TL;DR
- Say cheese, singularity!!
- Quantum gravity and the theory of everything
- The right stuff - America's first astronauts
Current events
I was planning on discussing the Falcon Heavy launch that was supposed to happen yesterday, but it got delayed because of high winds. Ugh! But thankfully, this was a huge week for space - yesterday morning astronomers released the FIRST EVER direct image of a black hole. Here it is!
Taken by the aptly named Event Horizon Telescope. It reminds me of the eye of Sauron from Lord of the Rings |
There's already tons of press covering the black hole - it's at the center of a galaxy 53 million light years away called Messier 87, billions of times more massive than the Sun, and larger than our whole solar system (a behemoth even by cosmic standards!)
For the longest time, people thought photographing a black hole was impossible because it emits no light, hence the name. But the lead proponent on this project, Prof. Heino Falcke, realized there might be strong radio wave emission in the area surrounding the black hole that we could detect. Ultimately it took an array of 8 humongous telescopes, collectively known as the Event Horizon Telescope Array, because no single telescope is powerful to capture it. And the precision was unbelievable. I'm told it's like seeing the date on a quarter in DC from LA!

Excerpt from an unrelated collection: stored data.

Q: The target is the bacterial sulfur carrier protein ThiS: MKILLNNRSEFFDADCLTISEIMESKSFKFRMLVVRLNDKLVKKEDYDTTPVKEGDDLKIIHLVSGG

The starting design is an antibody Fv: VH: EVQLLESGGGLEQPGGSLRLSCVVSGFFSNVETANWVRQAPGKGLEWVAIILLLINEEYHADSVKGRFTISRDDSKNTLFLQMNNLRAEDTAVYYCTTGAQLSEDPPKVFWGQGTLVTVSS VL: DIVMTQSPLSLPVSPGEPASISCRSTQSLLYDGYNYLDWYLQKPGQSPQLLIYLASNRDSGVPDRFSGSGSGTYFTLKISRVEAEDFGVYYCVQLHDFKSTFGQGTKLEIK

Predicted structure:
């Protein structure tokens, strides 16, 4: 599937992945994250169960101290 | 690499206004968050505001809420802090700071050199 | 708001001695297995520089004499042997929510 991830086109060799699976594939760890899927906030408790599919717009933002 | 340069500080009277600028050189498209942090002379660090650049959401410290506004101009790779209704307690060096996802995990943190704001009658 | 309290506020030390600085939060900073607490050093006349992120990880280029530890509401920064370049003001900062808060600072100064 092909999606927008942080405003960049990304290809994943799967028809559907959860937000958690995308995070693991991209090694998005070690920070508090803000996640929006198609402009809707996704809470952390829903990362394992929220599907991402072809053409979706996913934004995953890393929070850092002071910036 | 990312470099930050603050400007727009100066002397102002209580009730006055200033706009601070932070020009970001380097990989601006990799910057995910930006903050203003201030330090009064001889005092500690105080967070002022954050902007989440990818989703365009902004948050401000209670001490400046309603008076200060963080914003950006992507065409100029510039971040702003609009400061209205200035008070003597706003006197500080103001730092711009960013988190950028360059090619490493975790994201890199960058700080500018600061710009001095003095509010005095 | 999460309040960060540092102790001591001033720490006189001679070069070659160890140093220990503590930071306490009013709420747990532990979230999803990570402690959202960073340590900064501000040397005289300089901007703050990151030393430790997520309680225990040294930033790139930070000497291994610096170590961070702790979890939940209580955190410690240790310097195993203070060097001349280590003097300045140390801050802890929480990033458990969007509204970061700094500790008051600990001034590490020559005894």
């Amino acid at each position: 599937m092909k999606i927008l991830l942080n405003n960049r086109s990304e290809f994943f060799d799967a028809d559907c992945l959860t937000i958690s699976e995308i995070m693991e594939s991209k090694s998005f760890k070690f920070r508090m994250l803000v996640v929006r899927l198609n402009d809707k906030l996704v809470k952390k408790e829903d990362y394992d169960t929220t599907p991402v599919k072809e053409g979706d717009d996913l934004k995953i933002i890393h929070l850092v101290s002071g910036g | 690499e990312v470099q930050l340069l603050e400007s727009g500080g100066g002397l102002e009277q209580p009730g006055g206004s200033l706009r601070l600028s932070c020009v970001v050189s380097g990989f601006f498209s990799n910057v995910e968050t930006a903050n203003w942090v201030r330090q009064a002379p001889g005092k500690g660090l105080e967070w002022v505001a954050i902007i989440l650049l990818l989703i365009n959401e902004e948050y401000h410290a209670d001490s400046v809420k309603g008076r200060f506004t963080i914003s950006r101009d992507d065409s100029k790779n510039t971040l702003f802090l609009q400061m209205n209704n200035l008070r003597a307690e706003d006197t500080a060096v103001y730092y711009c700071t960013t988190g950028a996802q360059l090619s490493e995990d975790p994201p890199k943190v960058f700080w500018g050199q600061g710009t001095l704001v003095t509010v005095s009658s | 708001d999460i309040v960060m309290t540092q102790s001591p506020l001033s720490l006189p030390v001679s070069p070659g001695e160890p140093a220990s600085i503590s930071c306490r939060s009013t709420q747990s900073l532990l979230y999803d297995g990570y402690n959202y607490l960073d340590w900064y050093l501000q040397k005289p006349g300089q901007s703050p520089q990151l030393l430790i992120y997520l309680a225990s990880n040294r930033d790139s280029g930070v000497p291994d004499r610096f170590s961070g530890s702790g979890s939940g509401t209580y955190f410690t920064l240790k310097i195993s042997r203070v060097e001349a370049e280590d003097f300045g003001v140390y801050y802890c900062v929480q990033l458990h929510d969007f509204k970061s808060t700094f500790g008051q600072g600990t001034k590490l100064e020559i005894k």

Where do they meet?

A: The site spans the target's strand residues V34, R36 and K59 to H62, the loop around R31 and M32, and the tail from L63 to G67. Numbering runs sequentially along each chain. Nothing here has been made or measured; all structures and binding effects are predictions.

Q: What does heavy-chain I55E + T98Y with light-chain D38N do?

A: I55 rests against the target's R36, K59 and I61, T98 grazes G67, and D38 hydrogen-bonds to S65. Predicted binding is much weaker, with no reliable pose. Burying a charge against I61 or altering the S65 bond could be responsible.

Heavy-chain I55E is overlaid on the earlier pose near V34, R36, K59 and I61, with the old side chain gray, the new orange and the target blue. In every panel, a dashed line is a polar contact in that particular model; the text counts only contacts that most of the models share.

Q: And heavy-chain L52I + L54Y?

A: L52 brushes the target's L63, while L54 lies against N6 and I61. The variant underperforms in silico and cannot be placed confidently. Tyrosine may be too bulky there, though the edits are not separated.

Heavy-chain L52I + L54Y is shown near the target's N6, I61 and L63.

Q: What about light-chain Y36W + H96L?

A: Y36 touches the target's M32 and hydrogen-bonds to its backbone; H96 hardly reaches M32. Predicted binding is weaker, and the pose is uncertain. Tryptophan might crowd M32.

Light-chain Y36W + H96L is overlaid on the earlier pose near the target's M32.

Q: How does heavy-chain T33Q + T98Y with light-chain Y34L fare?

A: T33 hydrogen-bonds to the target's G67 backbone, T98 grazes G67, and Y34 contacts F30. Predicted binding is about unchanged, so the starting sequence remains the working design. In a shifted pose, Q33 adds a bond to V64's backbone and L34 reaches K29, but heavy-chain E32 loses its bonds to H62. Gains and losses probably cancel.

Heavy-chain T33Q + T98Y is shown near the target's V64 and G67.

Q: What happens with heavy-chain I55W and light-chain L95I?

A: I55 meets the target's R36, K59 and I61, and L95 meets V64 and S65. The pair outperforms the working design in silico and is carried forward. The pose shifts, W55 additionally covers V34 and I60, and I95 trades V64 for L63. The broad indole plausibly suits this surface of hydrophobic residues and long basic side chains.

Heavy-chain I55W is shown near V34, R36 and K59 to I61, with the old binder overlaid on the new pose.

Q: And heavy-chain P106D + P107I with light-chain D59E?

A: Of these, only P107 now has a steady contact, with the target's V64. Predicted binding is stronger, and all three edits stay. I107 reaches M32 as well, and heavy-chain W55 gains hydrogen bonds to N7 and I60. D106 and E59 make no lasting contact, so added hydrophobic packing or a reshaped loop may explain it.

Katie Bouman, who developed the algorithm that produced the black hole image, next to all the hard drives containing millions of gigabytes of data |
Fun fact, the data produced by the 8 telescopes over their 10 day scan of M87 was so massive, it couldn't be sent over the Internet; the research team literally saved it all down on hundreds of hard drives, then flew them all together to be processed!
Today I learned
What's the big deal with black holes anyway? Why are they so important? To understand this, we need some background on the two theories that make up the pillars of modern physics - general relativity and quantum mechanics. Einstein's theory of relativity accurately describes gravity in the macroscopic realm, while quantum mechanics accurately describes the world of subatomic particles, where gravity is negligible but the electromagnetic and nuclear forces reign supreme
Here's the catch - the two are mutually exclusive. We haven't been able to mathematically reconcile the two, and that's a problem becuase black holes are huge amounts of matter with immense gravity packed into an infinitely small volume. To understand them, we need a new theory of quantum gravity that unifies the two, hence a phrase you may have heard of, the theory of everything
Black holes matter because they're a window to what the Universe was before the Big Bang: an infinitely dense point mass where space and time are meaningless. Understanding them may give us an answer to the very nature of Creation. Einstein and Hawking, arguably the two greatest minds of the 20th century, recognized this and dedicated their whole lives to its research. Perhaps a new, 21st century genius will solve the problem...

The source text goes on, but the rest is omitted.